1死1重伤,十余轻伤,其余人也或多或少都挂了彩。
“一之濑事务官,这场冲突本可以避免。”松本清长闭上了眼睛。
mgb公司涉嫌洗钱和使用非法合同雇工的情报,早就到了警视厅案头,但因为案情涉及政治献金,为了配合特别搜查部的调查工作,只能暂时压下以免打草惊蛇。
迁延至今日的代价,由停尸房和icu里的两位年轻人承担了。
特别搜查部门事务官一之濑合上手中文件夹,面容冷峻如旧:“如果没有承担代价的决心,如何能与罪犯抗争?松本管理官脸上的刀疤,不正是与犯人对抗留下的么?”
松本清长不再言语。
喷人没有令柚李的心情有任何改善,她依旧很烦,烦的要死。
莫名其妙的车祸,莫名其妙的穿越,椿女士的烂摊子,不知有何图谋的暗敌,三个月的话费,隔壁的猥琐男,一屁股屎还想找茬的出轨男,享受着良好教育却放浪形骸的学生……
[为什么要往里面加酒?]
[他明明看了!为什么不承认!]
[我被快递员拆开了,物品都被摸过了。]
每时每刻都要听到这些,别人眼中脸红着表白的男生、拉着女儿手的父亲、积极工作的快递员,在她眼里是迷奸预备犯、偷看女儿日记的直男癌爹、私拆快递的偷窥狂。
为什么人不能关闭听觉……
柚李的指甲掐进了掌心,她真的不想听,但现在她连一盒利培酮都买不起。
肚子也隐隐作痛……
“喵!”
黑猫跳到了她的怀里。
[椿!]
柚李不对劲。萩原研二十分确信,虽然她向来嘴里不留情,对男人尤其如此,但今天她的状态显然有大问题。
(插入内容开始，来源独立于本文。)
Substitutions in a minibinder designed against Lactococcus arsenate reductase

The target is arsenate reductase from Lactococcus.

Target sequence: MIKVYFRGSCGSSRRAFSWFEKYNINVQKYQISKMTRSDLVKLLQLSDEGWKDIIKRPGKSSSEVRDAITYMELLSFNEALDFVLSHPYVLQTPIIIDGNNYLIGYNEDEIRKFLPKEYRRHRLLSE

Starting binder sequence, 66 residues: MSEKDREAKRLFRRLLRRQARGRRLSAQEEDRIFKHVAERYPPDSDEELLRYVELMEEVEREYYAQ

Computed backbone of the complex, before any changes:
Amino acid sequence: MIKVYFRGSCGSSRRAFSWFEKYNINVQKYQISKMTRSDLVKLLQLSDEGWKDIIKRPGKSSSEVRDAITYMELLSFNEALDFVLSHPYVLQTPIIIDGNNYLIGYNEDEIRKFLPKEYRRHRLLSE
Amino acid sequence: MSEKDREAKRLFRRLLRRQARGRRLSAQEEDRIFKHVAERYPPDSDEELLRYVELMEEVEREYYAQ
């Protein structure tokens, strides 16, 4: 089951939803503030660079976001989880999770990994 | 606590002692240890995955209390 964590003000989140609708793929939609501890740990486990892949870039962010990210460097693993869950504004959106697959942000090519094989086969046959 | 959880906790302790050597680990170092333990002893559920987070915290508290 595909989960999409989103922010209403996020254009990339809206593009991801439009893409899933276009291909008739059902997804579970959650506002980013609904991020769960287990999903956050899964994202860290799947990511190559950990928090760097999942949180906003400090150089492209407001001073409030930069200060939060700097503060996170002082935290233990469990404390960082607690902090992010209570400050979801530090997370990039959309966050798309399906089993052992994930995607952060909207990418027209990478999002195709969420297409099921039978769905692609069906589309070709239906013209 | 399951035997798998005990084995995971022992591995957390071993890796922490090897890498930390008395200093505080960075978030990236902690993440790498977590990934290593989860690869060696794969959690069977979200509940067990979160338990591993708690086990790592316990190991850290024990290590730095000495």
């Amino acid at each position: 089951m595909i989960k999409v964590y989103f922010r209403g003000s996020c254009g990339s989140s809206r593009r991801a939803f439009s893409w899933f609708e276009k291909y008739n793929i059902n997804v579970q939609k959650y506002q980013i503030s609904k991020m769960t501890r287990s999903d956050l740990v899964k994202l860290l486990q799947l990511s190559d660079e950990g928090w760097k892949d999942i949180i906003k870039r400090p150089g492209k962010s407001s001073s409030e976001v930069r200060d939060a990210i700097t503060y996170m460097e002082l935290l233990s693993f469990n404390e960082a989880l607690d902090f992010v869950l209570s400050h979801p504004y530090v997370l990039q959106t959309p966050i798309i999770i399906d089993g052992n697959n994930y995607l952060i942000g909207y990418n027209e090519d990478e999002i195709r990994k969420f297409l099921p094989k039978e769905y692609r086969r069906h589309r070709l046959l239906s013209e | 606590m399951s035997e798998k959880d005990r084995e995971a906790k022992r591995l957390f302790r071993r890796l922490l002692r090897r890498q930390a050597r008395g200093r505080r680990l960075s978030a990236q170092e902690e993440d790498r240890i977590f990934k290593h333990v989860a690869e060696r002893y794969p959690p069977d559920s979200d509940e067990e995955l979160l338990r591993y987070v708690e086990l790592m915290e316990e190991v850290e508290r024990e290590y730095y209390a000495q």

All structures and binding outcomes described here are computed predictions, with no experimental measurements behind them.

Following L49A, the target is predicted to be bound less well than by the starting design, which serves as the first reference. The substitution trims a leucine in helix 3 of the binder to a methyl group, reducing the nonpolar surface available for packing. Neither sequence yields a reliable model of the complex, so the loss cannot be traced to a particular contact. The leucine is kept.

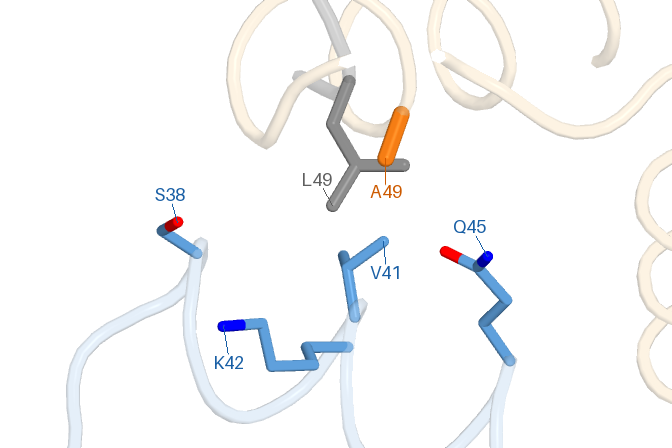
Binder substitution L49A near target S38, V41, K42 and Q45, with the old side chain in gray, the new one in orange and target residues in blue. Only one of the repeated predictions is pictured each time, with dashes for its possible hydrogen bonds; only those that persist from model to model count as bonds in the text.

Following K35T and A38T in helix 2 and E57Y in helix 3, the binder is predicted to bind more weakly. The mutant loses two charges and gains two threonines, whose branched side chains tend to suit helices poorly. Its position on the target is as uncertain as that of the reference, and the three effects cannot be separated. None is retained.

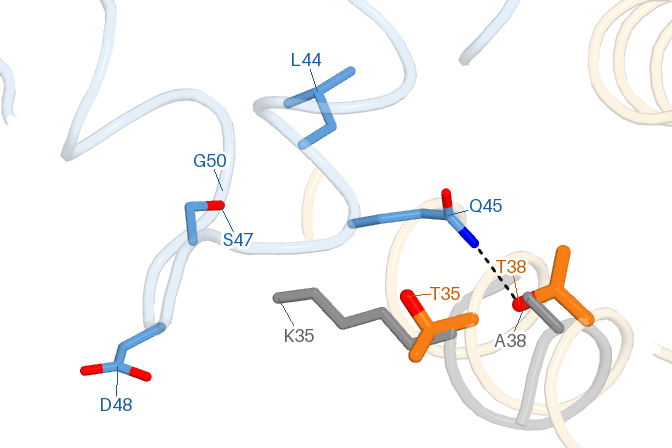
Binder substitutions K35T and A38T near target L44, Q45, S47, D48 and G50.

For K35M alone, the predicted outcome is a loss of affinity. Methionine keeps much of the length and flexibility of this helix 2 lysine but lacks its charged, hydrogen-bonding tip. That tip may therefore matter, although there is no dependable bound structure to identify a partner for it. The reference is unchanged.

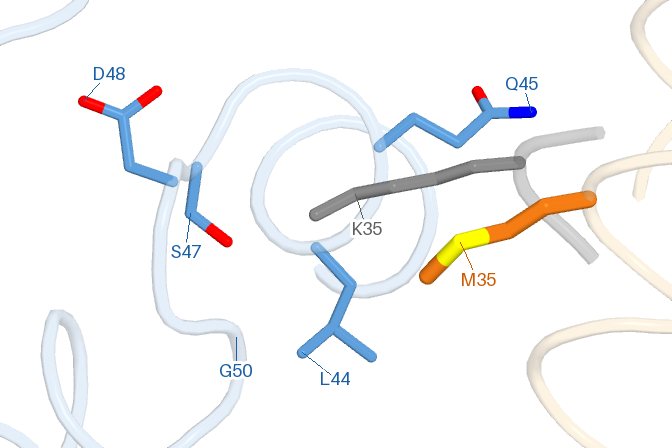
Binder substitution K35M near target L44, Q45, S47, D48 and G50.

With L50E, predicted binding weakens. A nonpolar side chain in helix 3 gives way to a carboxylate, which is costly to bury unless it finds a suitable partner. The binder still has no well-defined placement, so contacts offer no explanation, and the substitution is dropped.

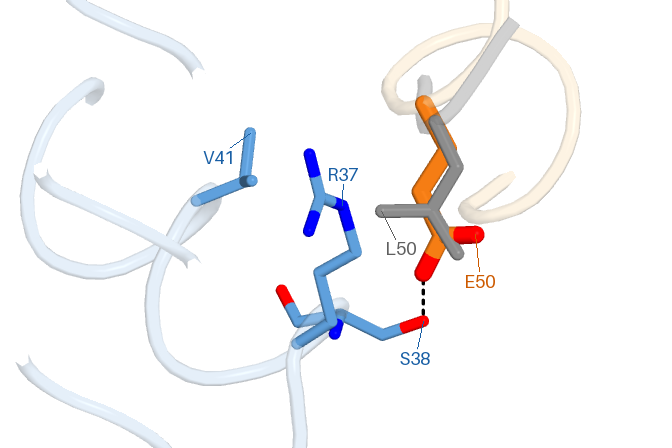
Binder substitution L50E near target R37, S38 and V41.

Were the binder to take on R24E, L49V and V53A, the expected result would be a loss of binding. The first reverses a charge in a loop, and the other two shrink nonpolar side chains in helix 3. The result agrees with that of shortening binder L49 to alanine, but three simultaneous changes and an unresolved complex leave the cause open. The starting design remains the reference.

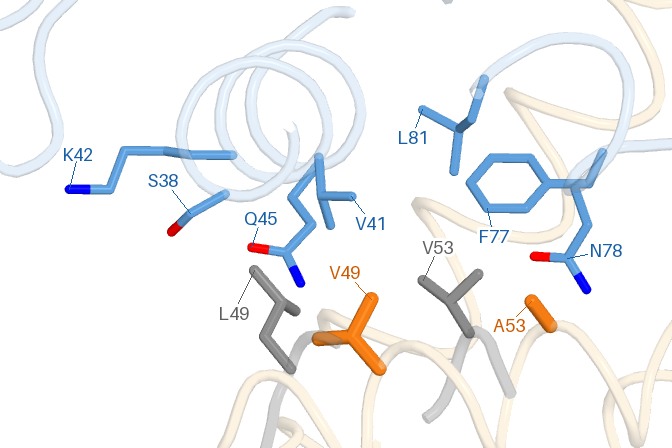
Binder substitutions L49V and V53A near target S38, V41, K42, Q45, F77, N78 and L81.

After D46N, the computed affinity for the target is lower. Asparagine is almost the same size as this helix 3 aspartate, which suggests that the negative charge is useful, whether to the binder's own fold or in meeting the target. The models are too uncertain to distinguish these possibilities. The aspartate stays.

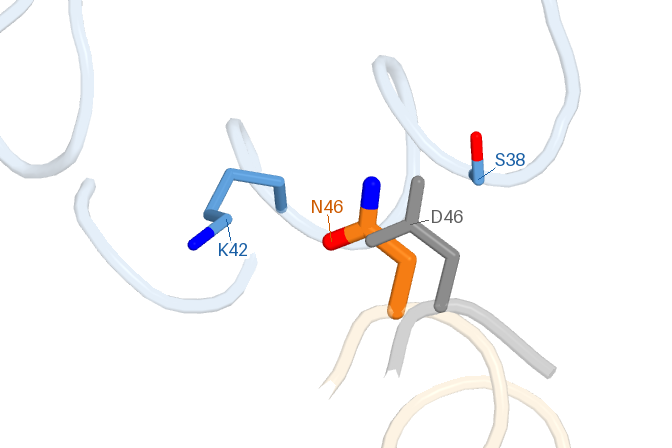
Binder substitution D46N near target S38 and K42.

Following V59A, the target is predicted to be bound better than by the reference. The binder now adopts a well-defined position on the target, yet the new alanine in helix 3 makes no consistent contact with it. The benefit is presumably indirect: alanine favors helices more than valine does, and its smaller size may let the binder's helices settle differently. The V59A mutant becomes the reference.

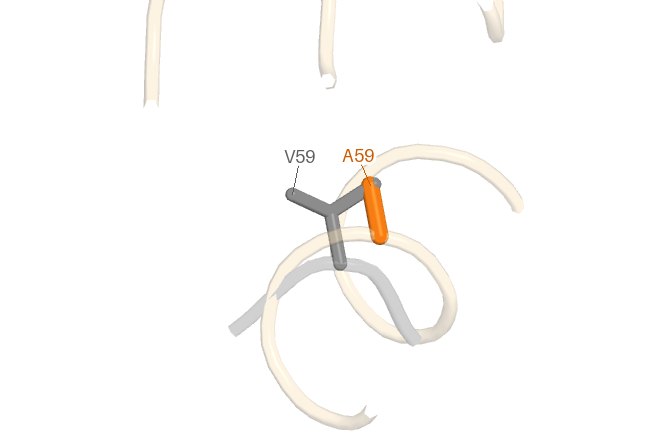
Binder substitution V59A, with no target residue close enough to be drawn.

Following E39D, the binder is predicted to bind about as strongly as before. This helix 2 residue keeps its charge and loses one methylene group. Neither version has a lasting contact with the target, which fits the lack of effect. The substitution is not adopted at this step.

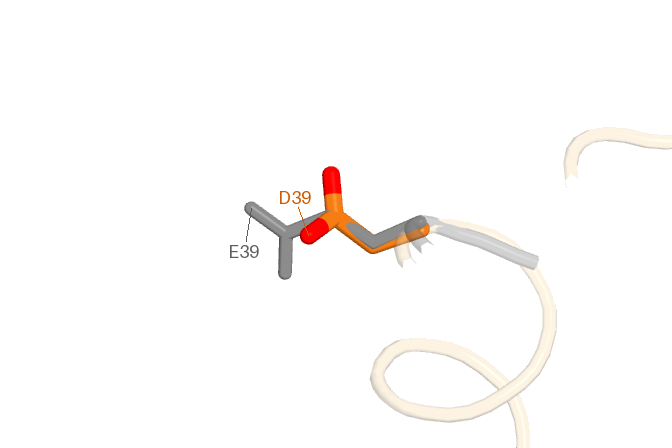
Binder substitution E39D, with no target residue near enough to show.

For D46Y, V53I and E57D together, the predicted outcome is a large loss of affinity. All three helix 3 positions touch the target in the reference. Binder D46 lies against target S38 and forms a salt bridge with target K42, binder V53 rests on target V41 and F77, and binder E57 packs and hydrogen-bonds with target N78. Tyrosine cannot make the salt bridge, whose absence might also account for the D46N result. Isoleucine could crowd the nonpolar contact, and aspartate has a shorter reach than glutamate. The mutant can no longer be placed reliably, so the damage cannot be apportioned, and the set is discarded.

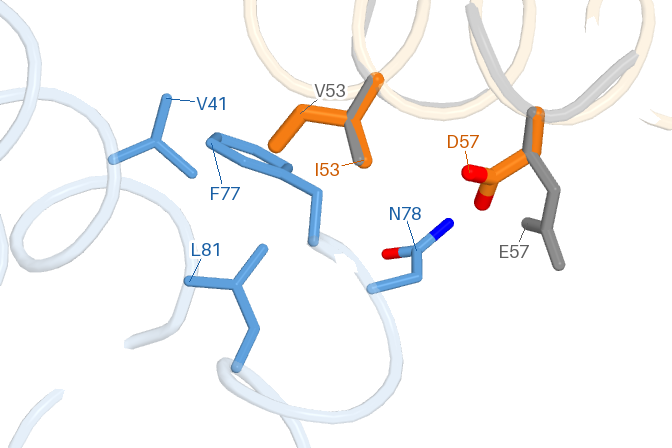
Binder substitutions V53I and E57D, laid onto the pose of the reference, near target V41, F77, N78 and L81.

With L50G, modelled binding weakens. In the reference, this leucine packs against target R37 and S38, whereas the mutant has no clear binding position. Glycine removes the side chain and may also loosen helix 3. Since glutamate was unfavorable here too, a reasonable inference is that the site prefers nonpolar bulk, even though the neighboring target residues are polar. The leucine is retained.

[血腥味?]凑近之后萩原研二闻到了淡淡的腥味,是血,[受伤了?]
一人一猫一齐反应过来。
柚李扶额,难怪肚子痛还烦躁,生理期到了。
到卫生间处理了个人问题,又到药妆店买了两包在搞活动的便宜货,又花出去1000多,如果说时间像海绵里的水,那么积蓄就像数学题里泳池的水,一边开一边放……
“先生真是位关心太太的好丈夫呢。”药妆收银台排在她身后的男人买的也是卫生棉,收银小姐姐笑容可掬地夸赞道。
不,是买给情人的,又一个狗比出轨男。柚李翻了个白眼,这个破地方的男人还能不能好了,不跟配偶以外的人发生关系他们的阿姆斯特朗回旋加速喷气式阿姆斯特朗炮是会炸膛吗?
还有一直盯着对面便利店的几个赌鬼,欠□□赌场的钱就去剁手指切腹沉东京湾啊!
“二,东京的治安为什么这么差,你有什么头绪吗?”
萩原研二:我一只小猫咪能知道什么呢?
“那你知道200円除了一盒打折便当,还能买到什么吗?”柚李走进公用电话亭,摸出一枚硬币。
“喂,警察吗?桂马社区向导路有几个家伙密谋抢劫7-11便利店,我看到的一共4个人,外貌特征是……携带的武器大概有……对,请务必赶快出警。”
200円的通话时间并不长,柚李放下听筒,靠着电话亭玻璃墙壁,静静等候着。
“抢劫!”
“啊!”
“警察!”
“啊!”
“还能买到把赌狗送进局子的快乐。”柚李露出了今天第一抹微笑。